== WORK INSTRUCTIONS ==
Exactly the lines from the opening of the data through the line containing "The target is" should be reproduced, please, with nothing added.

Source records
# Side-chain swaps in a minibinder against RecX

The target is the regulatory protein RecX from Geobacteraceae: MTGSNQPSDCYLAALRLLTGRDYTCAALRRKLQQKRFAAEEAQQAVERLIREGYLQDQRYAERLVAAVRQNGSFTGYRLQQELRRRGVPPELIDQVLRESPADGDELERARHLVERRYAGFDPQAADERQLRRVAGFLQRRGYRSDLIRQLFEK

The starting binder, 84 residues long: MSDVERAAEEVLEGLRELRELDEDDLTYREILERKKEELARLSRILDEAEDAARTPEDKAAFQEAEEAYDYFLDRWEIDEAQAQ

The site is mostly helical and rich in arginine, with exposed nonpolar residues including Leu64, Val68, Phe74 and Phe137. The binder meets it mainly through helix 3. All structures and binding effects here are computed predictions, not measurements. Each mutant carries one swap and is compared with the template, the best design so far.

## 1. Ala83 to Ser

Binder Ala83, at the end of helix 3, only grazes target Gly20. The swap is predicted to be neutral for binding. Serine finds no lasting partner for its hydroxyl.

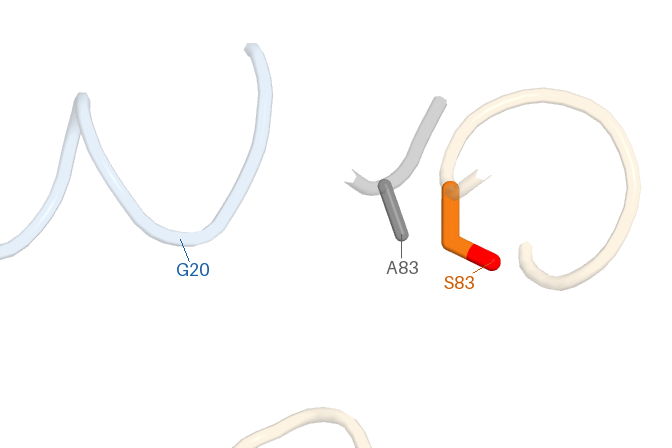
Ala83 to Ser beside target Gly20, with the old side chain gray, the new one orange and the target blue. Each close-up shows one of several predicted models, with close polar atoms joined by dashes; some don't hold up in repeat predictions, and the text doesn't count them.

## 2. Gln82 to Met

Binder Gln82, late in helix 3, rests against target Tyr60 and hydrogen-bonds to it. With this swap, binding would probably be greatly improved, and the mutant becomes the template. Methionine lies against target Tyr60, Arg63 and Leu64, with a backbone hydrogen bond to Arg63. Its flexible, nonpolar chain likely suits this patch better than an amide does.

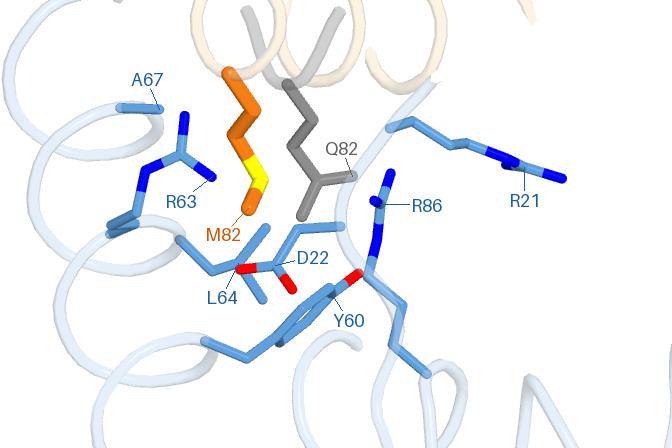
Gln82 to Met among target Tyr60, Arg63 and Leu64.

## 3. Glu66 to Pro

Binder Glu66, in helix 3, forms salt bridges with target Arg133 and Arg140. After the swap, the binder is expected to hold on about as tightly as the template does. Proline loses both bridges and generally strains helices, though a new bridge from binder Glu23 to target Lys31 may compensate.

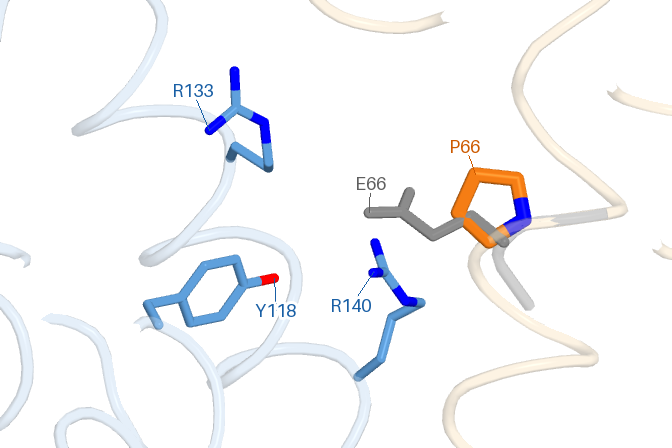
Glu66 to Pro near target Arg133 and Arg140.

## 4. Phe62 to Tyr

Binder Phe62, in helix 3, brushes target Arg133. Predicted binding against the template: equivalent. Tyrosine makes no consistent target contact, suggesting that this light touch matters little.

== RESULT BELOW ==
# Side-chain swaps in a minibinder against RecX

The target is the regulatory protein RecX from Geobacteraceae: MTGSNQPSDCYLAALRLLTGRDYTCAALRRKLQQKRFAAEEAQQAVERLIREGYLQDQRYAERLVAAVRQNGSFTGYRLQQELRRRGVPPELIDQVLRESPADGDELERARHLVERRYAGFDPQAADERQLRRVAGFLQRRGYRSDLIRQLFEK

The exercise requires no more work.